## Dataset records

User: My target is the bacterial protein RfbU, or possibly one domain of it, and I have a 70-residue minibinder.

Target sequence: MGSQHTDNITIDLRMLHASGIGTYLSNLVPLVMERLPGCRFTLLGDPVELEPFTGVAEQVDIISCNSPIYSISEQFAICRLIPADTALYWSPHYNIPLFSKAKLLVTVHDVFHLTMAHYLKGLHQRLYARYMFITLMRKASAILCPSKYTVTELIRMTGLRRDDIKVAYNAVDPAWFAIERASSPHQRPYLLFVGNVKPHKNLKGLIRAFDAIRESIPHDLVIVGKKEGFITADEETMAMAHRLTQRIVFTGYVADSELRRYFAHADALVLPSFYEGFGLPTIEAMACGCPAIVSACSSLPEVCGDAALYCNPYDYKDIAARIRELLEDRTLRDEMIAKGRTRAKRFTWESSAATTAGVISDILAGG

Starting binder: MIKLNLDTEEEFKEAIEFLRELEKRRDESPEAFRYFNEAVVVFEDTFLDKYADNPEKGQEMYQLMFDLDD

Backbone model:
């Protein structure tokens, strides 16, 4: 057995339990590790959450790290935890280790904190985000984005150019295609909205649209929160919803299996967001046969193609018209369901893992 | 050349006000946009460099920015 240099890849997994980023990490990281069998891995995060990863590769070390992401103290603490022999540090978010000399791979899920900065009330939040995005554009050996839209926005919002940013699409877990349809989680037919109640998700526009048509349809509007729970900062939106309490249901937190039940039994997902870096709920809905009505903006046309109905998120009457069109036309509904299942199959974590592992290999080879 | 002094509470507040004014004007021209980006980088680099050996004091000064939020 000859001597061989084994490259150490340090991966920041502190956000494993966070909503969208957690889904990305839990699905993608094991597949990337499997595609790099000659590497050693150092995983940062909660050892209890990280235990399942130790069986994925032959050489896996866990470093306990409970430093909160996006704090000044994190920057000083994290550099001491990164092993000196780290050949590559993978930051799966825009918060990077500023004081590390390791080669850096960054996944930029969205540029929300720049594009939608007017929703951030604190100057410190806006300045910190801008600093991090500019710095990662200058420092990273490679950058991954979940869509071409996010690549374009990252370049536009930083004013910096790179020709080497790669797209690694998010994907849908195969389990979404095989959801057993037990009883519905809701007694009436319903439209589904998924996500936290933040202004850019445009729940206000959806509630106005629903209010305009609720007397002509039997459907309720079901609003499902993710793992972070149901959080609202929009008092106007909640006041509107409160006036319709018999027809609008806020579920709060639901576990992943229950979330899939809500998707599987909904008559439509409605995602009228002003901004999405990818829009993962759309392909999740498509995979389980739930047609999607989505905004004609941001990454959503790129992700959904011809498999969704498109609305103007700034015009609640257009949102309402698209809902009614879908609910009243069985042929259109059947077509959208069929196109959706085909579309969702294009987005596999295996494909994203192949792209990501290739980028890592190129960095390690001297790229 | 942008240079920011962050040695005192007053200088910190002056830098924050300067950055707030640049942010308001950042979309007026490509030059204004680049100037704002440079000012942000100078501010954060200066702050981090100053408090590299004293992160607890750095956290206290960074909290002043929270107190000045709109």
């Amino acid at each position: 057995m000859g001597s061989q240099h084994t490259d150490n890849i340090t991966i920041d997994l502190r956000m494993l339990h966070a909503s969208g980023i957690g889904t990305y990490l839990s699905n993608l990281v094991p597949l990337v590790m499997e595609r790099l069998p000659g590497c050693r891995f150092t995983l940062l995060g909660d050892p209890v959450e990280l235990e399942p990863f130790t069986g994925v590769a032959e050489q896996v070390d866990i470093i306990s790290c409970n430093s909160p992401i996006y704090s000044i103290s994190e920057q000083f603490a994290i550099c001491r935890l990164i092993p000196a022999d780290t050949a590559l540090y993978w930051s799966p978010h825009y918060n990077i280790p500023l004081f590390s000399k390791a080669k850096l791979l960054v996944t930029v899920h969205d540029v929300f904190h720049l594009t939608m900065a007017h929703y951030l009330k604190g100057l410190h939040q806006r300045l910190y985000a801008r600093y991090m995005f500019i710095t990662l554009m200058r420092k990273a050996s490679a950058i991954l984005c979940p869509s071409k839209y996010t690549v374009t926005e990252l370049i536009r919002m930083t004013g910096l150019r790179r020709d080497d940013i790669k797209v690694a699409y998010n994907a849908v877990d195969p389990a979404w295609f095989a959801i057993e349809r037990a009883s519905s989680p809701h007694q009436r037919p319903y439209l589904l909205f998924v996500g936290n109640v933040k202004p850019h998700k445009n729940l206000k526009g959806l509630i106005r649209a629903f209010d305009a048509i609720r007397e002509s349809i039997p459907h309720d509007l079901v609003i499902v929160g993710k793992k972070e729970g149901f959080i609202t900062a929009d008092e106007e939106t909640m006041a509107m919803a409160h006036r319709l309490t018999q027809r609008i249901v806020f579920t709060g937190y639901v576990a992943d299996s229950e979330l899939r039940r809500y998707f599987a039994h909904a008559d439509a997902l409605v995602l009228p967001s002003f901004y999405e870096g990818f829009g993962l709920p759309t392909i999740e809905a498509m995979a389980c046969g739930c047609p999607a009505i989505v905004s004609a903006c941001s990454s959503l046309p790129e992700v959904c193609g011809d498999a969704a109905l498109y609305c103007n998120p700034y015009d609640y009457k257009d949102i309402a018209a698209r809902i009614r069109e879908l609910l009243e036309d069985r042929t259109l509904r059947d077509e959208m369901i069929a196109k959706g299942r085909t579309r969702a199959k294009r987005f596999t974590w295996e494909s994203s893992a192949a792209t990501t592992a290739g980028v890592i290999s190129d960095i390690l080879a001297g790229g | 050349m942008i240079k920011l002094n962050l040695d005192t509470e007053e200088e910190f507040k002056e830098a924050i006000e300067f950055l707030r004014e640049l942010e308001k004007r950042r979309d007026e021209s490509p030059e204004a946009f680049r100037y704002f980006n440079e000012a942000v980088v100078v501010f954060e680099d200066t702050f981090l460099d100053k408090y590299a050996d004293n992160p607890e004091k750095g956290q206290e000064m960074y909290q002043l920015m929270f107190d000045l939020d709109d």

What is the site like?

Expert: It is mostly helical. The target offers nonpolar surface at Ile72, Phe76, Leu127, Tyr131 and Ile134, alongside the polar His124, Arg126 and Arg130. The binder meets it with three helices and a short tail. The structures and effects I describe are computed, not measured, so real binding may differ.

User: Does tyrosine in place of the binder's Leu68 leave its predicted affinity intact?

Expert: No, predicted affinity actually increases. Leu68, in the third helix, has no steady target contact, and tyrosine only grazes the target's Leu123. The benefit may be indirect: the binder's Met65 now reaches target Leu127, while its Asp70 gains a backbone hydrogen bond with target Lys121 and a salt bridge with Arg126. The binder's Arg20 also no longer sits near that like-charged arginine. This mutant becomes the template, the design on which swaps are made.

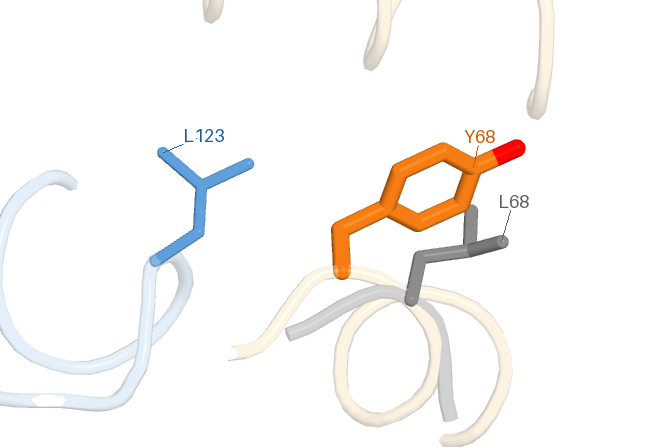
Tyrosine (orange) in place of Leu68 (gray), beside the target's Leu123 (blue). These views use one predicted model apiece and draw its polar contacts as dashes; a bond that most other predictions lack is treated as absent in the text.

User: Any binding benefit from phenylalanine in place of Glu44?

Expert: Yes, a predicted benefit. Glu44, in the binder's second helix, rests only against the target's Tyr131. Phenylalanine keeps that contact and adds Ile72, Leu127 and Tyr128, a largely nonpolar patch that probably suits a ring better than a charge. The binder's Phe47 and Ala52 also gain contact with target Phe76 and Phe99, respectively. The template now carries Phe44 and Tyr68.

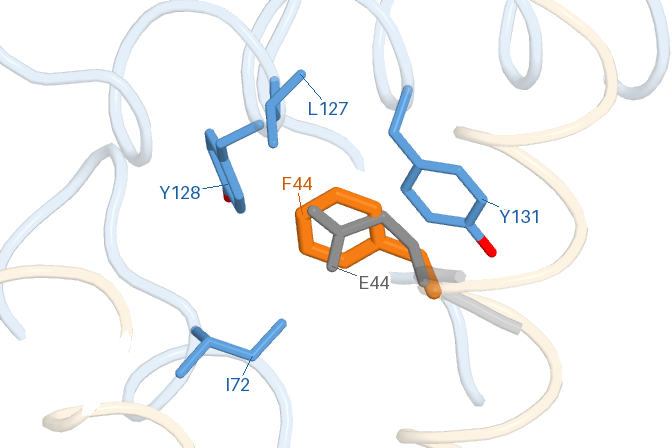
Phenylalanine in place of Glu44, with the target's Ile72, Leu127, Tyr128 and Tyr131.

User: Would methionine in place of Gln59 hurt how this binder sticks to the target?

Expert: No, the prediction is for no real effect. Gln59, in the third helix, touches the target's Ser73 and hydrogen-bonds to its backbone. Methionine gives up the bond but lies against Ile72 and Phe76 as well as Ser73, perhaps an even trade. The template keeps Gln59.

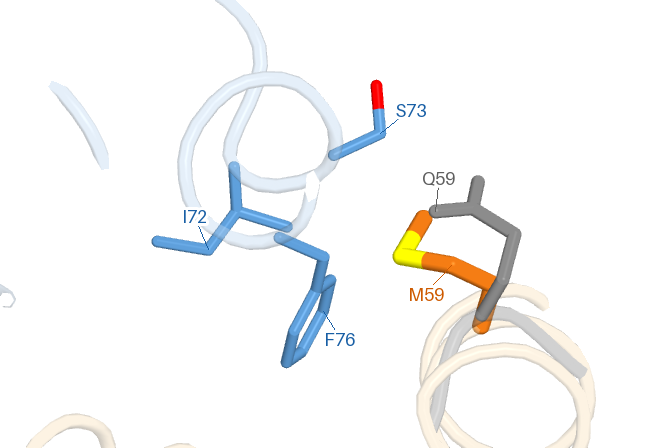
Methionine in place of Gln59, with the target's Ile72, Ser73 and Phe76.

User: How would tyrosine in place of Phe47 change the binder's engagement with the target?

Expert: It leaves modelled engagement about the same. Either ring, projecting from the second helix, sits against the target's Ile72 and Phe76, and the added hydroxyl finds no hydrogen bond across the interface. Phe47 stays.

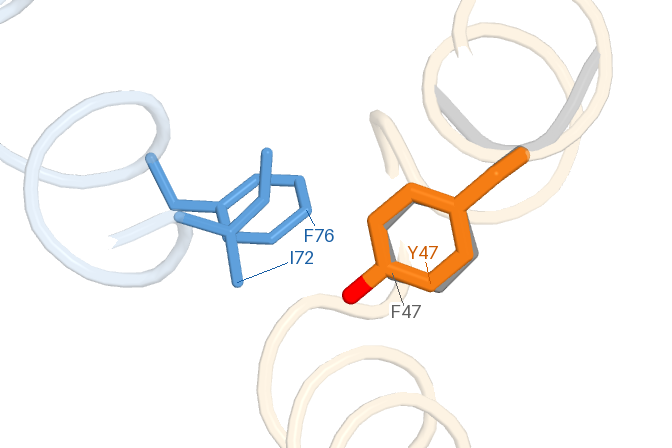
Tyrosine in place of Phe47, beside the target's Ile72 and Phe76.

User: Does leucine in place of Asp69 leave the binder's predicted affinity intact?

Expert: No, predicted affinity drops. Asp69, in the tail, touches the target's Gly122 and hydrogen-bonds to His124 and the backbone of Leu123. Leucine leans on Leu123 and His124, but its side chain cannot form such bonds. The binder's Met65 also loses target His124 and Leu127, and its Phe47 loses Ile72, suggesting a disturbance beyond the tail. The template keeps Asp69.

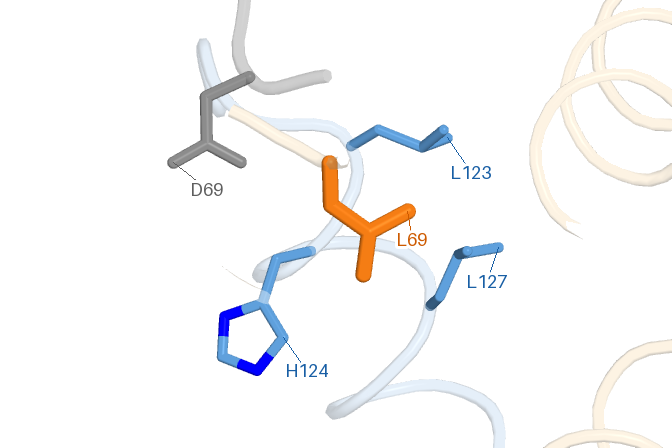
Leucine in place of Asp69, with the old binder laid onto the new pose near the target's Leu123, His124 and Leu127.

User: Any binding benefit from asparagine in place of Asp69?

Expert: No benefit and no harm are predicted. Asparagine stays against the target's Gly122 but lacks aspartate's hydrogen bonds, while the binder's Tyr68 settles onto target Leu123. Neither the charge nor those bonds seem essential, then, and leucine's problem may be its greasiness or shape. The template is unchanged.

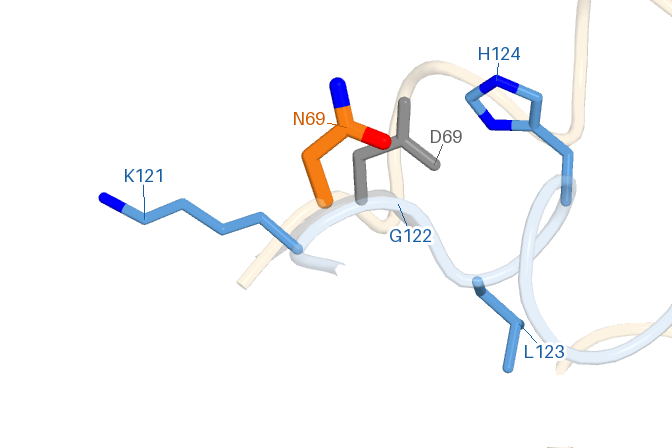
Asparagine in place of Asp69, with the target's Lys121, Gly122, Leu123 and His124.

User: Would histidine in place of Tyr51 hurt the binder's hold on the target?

## Problem to work on
Using the records above, return word for word the lines that begin at the one containing "What is the site like?" and end at the one containing "Tyrosine (orange) in", both of them included and no pictures.

## Task answer
What is the site like?

Expert: It is mostly helical. The target offers nonpolar surface at Ile72, Phe76, Leu127, Tyr131 and Ile134, alongside the polar His124, Arg126 and Arg130. The binder meets it with three helices and a short tail. The structures and effects I describe are computed, not measured, so real binding may differ.

User: Does tyrosine in place of the binder's Leu68 leave its predicted affinity intact?

Expert: No, predicted affinity actually increases. Leu68, in the third helix, has no steady target contact, and tyrosine only grazes the target's Leu123. The benefit may be indirect: the binder's Met65 now reaches target Leu127, while its Asp70 gains a backbone hydrogen bond with target Lys121 and a salt bridge with Arg126. The binder's Arg20 also no longer sits near that like-charged arginine. This mutant becomes the template, the design on which swaps are made.

Tyrosine (orange) in place of Leu68 (gray), beside the target's Leu123 (blue). These views use one predicted model apiece and draw its polar contacts as dashes; a bond that most other predictions lack is treated as absent in the text.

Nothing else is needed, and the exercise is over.